Our study has limitations. First, this is an observational study that cannot address causation. It is also cross-sectional so it is not possible to distinguish whether the outcomes examined were pre-existing or were the result of joining or not joining an interprofessional team. Self-reported timely and after-hours access to care are subject to limitations as measures of performance, respondent recall bias being one of them. People living in institutions, people with non-residential phone numbers, and people with invalid/missing household addresses in the Registered Persons Database (RPDB) are not captured in the HCES. Respondents who were unable to speak English or French or were not healthy enough (physically or mentally) to complete the interview were not surveyed. Second, there are other unmeasured factors that might contribute to the decision of having a walk-in clinic visit or using the emergency department that this study cannot capture.
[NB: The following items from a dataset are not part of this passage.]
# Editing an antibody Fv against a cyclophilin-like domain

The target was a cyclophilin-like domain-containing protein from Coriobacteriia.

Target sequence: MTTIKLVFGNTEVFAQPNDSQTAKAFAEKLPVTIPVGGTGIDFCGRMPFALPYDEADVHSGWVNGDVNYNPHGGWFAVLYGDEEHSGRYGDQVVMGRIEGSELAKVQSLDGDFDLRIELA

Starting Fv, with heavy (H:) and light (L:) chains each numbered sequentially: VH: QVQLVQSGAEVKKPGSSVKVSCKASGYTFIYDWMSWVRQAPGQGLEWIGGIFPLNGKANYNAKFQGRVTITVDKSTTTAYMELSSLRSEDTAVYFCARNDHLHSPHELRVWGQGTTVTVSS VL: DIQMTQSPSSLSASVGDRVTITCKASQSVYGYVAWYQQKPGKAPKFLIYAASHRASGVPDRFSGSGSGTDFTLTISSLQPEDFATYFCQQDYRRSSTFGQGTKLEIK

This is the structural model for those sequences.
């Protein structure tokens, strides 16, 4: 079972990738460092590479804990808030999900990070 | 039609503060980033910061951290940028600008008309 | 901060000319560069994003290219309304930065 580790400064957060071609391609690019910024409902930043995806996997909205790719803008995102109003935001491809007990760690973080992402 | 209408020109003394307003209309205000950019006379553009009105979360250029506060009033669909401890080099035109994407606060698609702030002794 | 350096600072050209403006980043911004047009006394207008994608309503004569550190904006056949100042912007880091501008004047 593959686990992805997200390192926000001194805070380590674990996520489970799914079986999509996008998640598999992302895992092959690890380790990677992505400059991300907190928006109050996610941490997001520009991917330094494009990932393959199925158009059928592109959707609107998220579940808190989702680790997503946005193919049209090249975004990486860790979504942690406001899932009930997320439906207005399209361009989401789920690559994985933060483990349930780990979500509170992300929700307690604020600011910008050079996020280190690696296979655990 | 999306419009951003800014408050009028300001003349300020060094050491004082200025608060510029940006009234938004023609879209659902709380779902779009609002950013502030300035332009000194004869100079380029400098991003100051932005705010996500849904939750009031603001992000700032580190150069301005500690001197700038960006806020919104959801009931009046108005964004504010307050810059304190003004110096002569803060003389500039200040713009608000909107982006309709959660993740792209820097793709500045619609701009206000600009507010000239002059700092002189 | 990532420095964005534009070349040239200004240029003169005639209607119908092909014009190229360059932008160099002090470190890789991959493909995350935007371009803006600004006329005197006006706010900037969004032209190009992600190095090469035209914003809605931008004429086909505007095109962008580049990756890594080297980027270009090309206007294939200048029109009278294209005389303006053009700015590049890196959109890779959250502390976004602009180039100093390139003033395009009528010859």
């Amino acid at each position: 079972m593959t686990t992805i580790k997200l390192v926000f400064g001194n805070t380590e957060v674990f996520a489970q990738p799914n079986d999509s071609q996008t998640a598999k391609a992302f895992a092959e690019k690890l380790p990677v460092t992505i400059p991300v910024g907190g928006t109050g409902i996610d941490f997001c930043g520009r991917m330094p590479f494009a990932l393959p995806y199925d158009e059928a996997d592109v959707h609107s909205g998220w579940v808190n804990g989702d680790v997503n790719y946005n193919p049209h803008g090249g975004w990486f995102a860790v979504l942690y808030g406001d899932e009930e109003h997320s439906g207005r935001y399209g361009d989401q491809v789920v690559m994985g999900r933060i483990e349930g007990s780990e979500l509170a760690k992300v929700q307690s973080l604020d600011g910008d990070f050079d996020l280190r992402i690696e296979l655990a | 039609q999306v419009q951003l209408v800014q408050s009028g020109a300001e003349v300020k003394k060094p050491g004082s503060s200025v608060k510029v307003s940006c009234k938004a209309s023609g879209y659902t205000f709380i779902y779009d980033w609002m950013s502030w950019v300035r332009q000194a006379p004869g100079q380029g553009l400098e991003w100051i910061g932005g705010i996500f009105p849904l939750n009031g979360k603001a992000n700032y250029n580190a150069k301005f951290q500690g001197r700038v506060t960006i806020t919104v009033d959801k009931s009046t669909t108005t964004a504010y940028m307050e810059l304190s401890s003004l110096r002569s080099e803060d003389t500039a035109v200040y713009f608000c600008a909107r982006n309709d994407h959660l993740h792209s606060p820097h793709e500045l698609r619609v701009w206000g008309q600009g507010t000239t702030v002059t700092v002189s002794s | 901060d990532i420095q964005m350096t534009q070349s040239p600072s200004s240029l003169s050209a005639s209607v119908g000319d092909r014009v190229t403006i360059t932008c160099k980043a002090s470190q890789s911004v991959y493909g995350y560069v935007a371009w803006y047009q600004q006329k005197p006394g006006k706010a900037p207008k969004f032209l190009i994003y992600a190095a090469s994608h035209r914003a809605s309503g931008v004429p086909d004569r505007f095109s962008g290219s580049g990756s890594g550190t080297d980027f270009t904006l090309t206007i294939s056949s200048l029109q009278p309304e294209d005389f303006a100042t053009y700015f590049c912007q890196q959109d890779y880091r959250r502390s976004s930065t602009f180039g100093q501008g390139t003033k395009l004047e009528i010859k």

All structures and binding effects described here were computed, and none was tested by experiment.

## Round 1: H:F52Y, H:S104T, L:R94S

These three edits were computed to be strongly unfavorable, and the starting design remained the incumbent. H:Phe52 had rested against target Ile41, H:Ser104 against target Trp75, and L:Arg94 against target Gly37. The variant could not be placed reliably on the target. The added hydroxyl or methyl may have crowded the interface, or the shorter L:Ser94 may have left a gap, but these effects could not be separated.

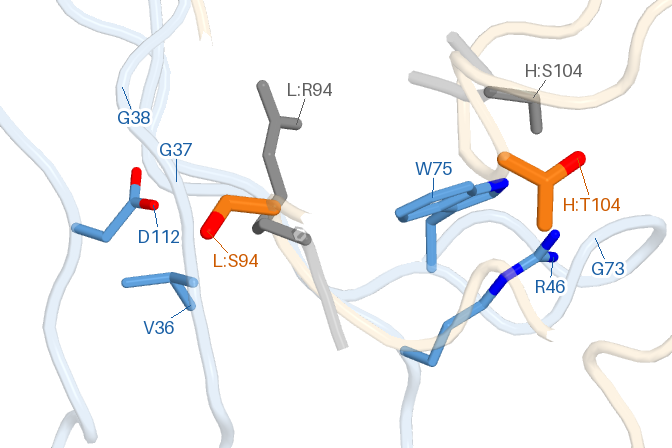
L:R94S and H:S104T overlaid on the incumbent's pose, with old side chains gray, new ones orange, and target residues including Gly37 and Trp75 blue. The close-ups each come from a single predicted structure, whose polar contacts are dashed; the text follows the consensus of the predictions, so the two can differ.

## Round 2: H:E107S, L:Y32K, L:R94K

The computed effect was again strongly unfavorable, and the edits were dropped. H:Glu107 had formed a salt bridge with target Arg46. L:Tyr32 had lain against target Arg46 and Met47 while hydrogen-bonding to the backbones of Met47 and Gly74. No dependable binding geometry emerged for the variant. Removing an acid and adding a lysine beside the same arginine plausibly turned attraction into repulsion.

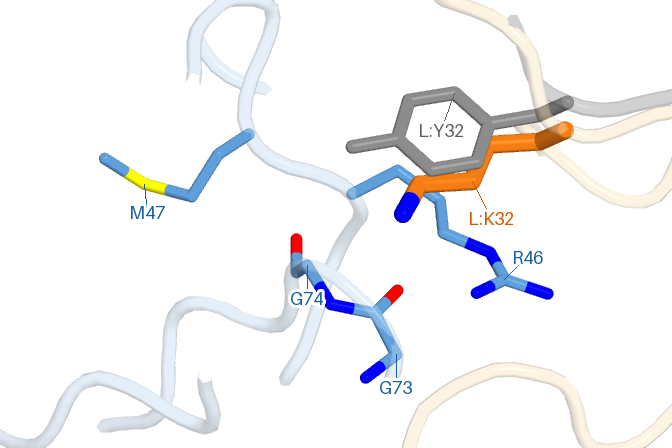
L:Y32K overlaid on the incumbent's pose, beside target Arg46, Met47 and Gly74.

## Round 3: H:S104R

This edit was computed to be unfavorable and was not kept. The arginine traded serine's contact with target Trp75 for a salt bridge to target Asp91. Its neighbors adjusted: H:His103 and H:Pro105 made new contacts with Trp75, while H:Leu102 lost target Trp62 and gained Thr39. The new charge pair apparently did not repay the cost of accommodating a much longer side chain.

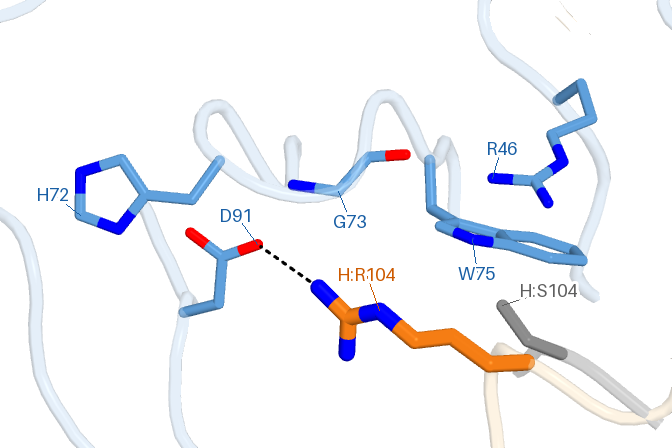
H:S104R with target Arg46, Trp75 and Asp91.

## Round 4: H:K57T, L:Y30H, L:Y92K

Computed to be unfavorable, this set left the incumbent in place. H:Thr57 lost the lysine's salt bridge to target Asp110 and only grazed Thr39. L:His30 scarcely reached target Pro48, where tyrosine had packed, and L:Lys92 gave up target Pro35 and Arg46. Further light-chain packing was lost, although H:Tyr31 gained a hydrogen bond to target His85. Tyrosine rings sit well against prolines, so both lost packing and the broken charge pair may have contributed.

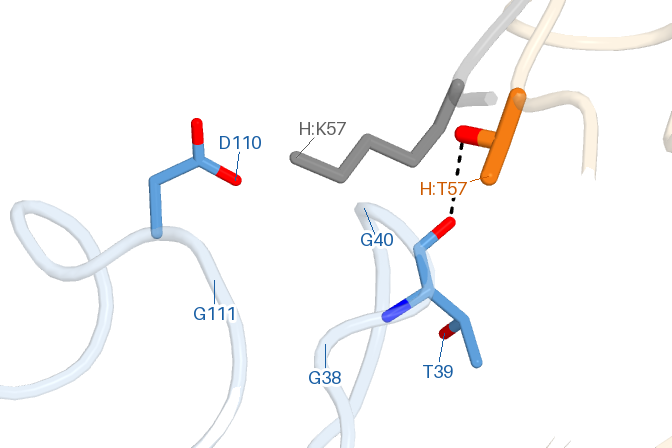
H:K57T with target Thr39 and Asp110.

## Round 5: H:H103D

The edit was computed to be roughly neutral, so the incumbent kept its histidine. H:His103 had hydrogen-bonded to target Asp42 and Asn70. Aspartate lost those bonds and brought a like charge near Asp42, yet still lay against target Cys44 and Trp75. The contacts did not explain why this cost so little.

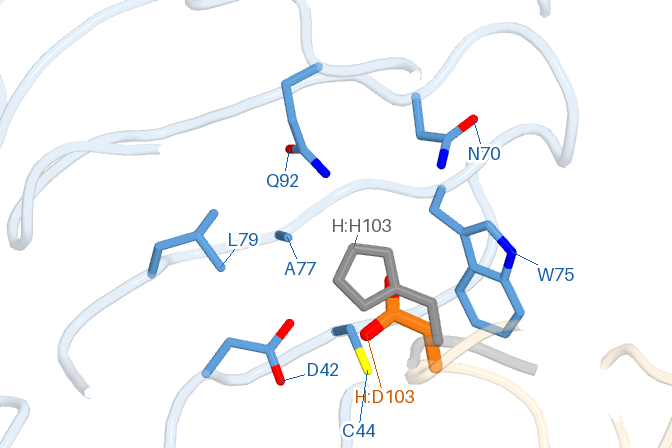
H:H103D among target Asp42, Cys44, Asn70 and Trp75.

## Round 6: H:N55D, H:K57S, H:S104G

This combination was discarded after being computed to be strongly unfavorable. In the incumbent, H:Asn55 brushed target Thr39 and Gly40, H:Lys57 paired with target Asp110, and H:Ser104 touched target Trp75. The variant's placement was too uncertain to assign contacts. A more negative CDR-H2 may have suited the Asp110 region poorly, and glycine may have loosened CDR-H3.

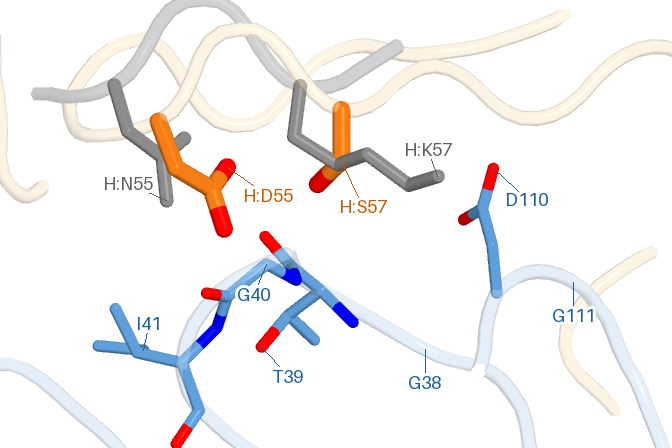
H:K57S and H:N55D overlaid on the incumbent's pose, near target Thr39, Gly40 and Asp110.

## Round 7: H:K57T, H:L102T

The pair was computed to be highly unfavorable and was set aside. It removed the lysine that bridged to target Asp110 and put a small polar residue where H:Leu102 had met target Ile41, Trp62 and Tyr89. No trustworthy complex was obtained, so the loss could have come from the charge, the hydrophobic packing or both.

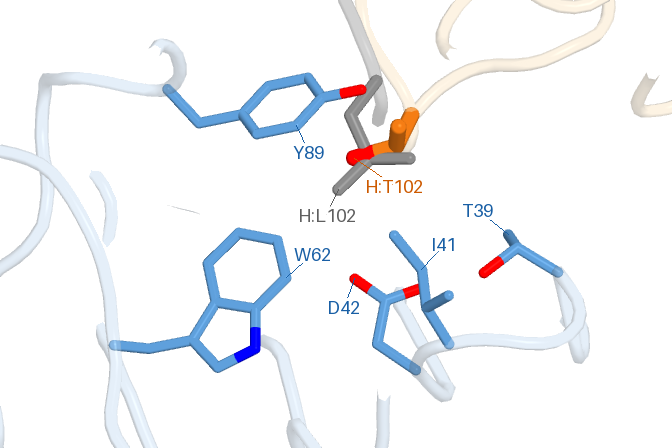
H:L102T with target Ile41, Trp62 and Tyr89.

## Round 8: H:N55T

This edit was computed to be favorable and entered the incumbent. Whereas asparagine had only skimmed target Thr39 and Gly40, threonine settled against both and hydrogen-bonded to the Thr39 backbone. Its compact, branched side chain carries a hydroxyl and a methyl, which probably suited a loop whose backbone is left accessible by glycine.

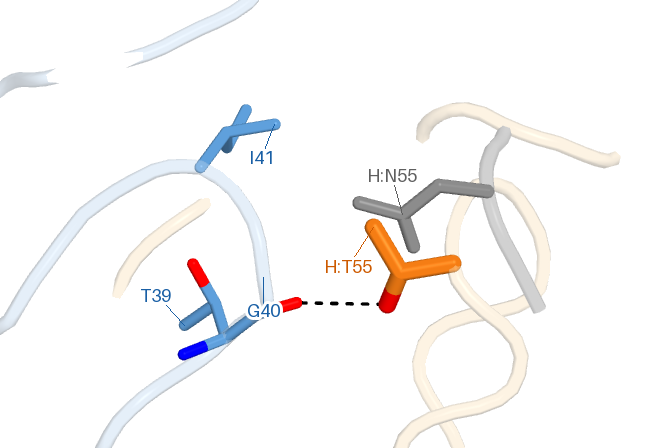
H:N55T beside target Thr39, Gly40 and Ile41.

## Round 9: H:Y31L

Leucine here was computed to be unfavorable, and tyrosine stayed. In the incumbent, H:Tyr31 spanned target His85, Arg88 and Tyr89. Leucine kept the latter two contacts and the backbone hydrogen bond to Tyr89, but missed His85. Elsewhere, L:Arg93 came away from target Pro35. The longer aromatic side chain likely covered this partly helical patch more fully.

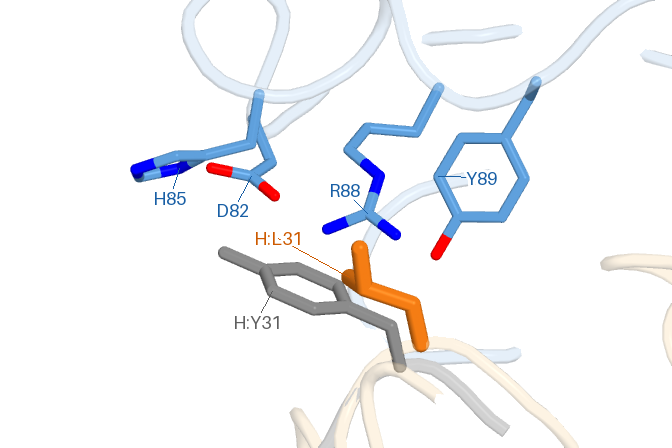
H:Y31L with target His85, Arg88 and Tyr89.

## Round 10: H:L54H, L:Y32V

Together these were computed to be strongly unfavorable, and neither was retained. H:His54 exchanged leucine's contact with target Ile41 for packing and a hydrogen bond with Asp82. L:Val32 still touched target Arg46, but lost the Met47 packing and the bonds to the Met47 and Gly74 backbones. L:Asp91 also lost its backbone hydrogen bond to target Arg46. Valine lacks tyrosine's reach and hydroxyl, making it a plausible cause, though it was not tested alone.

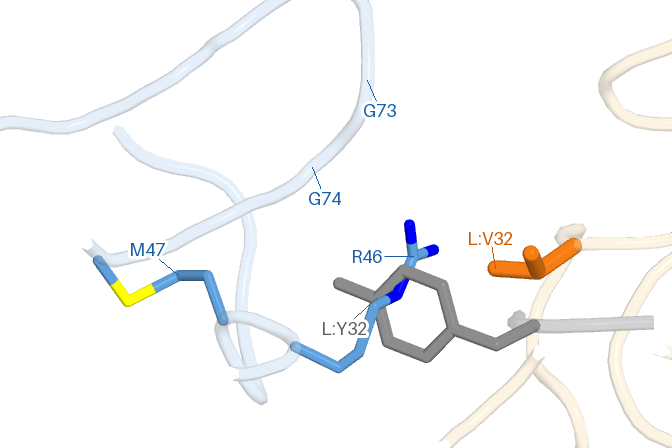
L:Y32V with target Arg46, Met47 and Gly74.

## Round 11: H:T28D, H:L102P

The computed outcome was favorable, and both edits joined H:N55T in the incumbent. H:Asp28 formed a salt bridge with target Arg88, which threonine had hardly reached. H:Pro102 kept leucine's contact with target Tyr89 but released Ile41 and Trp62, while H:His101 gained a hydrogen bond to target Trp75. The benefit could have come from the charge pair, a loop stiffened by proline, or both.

These could include personal preference or judgment during the time the service was needed. Third, access to care can be measured in many different ways. The access questions we investigated in this study provide a specific perspective restricted to timely and after-hours access to care. Previous evidence suggests that different measures of timely access are needed to understand health care system performance.[xxii] Fourth, joining interprofessional team-based care was voluntary and our findings could be influenced by some unmeasured factors for physicians who chose to join this model of primary care delivery. Nonetheless, we aimed to capture all measured factors that can be traced through administrative databases. Finally, administrative databases have not been originally collected for research purposes, which presents a limitation in generating and interpreting the information. However, all the databases used for deriving the emergency department measure used in this study have been validated in the Ontario context.